» **WHAT TO WORK ON**
An exact copy of all the data, minus the images, is required.

----- TASK INPUT

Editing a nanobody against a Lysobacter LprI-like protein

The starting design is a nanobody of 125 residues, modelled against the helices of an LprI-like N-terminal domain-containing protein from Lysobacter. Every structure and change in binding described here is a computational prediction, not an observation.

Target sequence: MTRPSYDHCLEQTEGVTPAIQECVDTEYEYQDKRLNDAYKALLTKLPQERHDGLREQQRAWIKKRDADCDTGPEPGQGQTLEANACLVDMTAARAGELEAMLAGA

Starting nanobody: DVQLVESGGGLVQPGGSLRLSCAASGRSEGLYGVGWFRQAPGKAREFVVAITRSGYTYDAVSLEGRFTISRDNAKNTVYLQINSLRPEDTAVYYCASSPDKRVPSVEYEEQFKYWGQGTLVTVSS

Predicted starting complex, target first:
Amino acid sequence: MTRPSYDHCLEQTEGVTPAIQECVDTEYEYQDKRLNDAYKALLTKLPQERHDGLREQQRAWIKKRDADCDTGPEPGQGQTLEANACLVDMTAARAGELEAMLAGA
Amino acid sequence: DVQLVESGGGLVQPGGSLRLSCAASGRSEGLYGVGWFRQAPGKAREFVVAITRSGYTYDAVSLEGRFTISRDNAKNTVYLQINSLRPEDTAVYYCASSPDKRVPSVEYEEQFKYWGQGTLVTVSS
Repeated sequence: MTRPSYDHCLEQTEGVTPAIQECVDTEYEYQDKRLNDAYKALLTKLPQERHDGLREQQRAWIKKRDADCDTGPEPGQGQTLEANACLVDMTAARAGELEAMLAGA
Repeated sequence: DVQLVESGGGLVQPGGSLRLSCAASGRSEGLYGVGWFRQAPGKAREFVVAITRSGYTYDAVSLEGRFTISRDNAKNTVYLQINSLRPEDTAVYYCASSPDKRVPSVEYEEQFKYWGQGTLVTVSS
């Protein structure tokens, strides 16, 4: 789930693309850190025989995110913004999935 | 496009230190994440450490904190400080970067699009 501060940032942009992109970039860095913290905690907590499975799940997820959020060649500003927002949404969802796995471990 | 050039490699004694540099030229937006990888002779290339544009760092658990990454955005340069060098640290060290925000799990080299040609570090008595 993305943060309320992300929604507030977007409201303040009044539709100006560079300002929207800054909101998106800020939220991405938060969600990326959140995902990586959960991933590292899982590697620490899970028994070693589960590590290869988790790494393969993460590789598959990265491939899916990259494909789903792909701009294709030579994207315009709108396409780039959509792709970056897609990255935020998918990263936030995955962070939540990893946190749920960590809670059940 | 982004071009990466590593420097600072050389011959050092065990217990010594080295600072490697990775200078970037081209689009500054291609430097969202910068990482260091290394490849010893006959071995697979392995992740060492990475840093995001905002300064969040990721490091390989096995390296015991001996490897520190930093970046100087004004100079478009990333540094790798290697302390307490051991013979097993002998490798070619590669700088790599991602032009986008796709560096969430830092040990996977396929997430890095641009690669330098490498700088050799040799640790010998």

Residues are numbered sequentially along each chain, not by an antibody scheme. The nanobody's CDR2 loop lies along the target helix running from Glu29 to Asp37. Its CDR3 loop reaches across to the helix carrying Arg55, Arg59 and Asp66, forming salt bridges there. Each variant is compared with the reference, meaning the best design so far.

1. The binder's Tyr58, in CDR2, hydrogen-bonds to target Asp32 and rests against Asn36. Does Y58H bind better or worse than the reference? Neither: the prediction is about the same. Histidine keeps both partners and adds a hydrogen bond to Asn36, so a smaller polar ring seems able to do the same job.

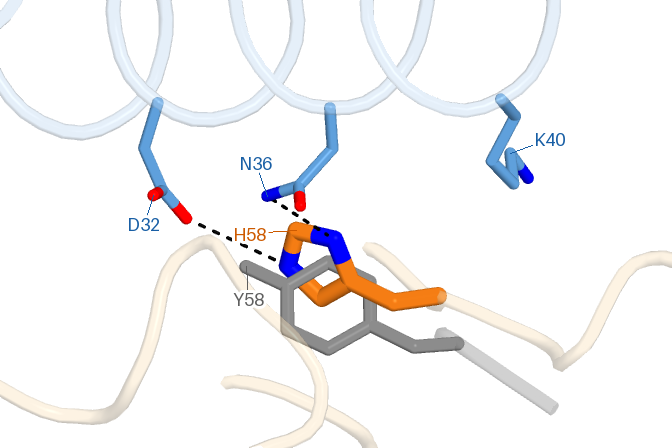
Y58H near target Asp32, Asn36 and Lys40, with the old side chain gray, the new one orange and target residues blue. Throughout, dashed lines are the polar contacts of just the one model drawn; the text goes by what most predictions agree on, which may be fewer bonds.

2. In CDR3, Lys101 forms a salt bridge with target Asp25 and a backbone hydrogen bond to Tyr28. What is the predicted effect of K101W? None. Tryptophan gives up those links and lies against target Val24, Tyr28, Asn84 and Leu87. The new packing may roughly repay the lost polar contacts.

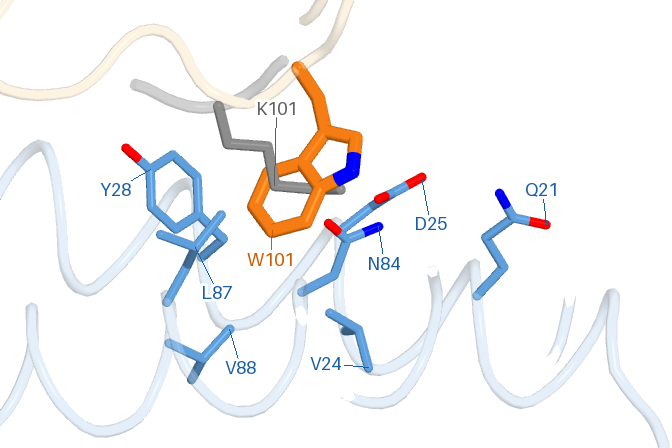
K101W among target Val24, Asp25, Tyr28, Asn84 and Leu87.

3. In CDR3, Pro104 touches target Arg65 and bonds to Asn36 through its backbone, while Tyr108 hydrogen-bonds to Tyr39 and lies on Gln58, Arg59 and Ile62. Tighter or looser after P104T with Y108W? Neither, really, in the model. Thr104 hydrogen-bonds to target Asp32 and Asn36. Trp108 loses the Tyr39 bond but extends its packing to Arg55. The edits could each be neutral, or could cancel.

----------

» **REPLY**
Editing a nanobody against a Lysobacter LprI-like protein

The starting design is a nanobody of 125 residues, modelled against the helices of an LprI-like N-terminal domain-containing protein from Lysobacter. Every structure and change in binding described here is a computational prediction, not an observation.

Target sequence: MTRPSYDHCLEQTEGVTPAIQECVDTEYEYQDKRLNDAYKALLTKLPQERHDGLREQQRAWIKKRDADCDTGPEPGQGQTLEANACLVDMTAARAGELEAMLAGA

Starting nanobody: DVQLVESGGGLVQPGGSLRLSCAASGRSEGLYGVGWFRQAPGKAREFVVAITRSGYTYDAVSLEGRFTISRDNAKNTVYLQINSLRPEDTAVYYCASSPDKRVPSVEYEEQFKYWGQGTLVTVSS

Predicted starting complex, target first:
Amino acid sequence: MTRPSYDHCLEQTEGVTPAIQECVDTEYEYQDKRLNDAYKALLTKLPQERHDGLREQQRAWIKKRDADCDTGPEPGQGQTLEANACLVDMTAARAGELEAMLAGA
Amino acid sequence: DVQLVESGGGLVQPGGSLRLSCAASGRSEGLYGVGWFRQAPGKAREFVVAITRSGYTYDAVSLEGRFTISRDNAKNTVYLQINSLRPEDTAVYYCASSPDKRVPSVEYEEQFKYWGQGTLVTVSS
Repeated sequence: MTRPSYDHCLEQTEGVTPAIQECVDTEYEYQDKRLNDAYKALLTKLPQERHDGLREQQRAWIKKRDADCDTGPEPGQGQTLEANACLVDMTAARAGELEAMLAGA
Repeated sequence: DVQLVESGGGLVQPGGSLRLSCAASGRSEGLYGVGWFRQAPGKAREFVVAITRSGYTYDAVSLEGRFTISRDNAKNTVYLQINSLRPEDTAVYYCASSPDKRVPSVEYEEQFKYWGQGTLVTVSS
């Protein structure tokens, strides 16, 4: 789930693309850190025989995110913004999935 | 496009230190994440450490904190400080970067699009 501060940032942009992109970039860095913290905690907590499975799940997820959020060649500003927002949404969802796995471990 | 050039490699004694540099030229937006990888002779290339544009760092658990990454955005340069060098640290060290925000799990080299040609570090008595 993305943060309320992300929604507030977007409201303040009044539709100006560079300002929207800054909101998106800020939220991405938060969600990326959140995902990586959960991933590292899982590697620490899970028994070693589960590590290869988790790494393969993460590789598959990265491939899916990259494909789903792909701009294709030579994207315009709108396409780039959509792709970056897609990255935020998918990263936030995955962070939540990893946190749920960590809670059940 | 982004071009990466590593420097600072050389011959050092065990217990010594080295600072490697990775200078970037081209689009500054291609430097969202910068990482260091290394490849010893006959071995697979392995992740060492990475840093995001905002300064969040990721490091390989096995390296015991001996490897520190930093970046100087004004100079478009990333540094790798290697302390307490051991013979097993002998490798070619590669700088790599991602032009986008796709560096969430830092040990996977396929997430890095641009690669330098490498700088050799040799640790010998």

Residues are numbered sequentially along each chain, not by an antibody scheme. The nanobody's CDR2 loop lies along the target helix running from Glu29 to Asp37. Its CDR3 loop reaches across to the helix carrying Arg55, Arg59 and Asp66, forming salt bridges there. Each variant is compared with the reference, meaning the best design so far.

1. The binder's Tyr58, in CDR2, hydrogen-bonds to target Asp32 and rests against Asn36. Does Y58H bind better or worse than the reference? Neither: the prediction is about the same. Histidine keeps both partners and adds a hydrogen bond to Asn36, so a smaller polar ring seems able to do the same job.

Y58H near target Asp32, Asn36 and Lys40, with the old side chain gray, the new one orange and target residues blue. Throughout, dashed lines are the polar contacts of just the one model drawn; the text goes by what most predictions agree on, which may be fewer bonds.

2. In CDR3, Lys101 forms a salt bridge with target Asp25 and a backbone hydrogen bond to Tyr28. What is the predicted effect of K101W? None. Tryptophan gives up those links and lies against target Val24, Tyr28, Asn84 and Leu87. The new packing may roughly repay the lost polar contacts.

K101W among target Val24, Asp25, Tyr28, Asn84 and Leu87.

3. In CDR3, Pro104 touches target Arg65 and bonds to Asn36 through its backbone, while Tyr108 hydrogen-bonds to Tyr39 and lies on Gln58, Arg59 and Ile62. Tighter or looser after P104T with Y108W? Neither, really, in the model. Thr104 hydrogen-bonds to target Asp32 and Asn36. Trp108 loses the Tyr39 bond but extends its packing to Arg55. The edits could each be neutral, or could cancel.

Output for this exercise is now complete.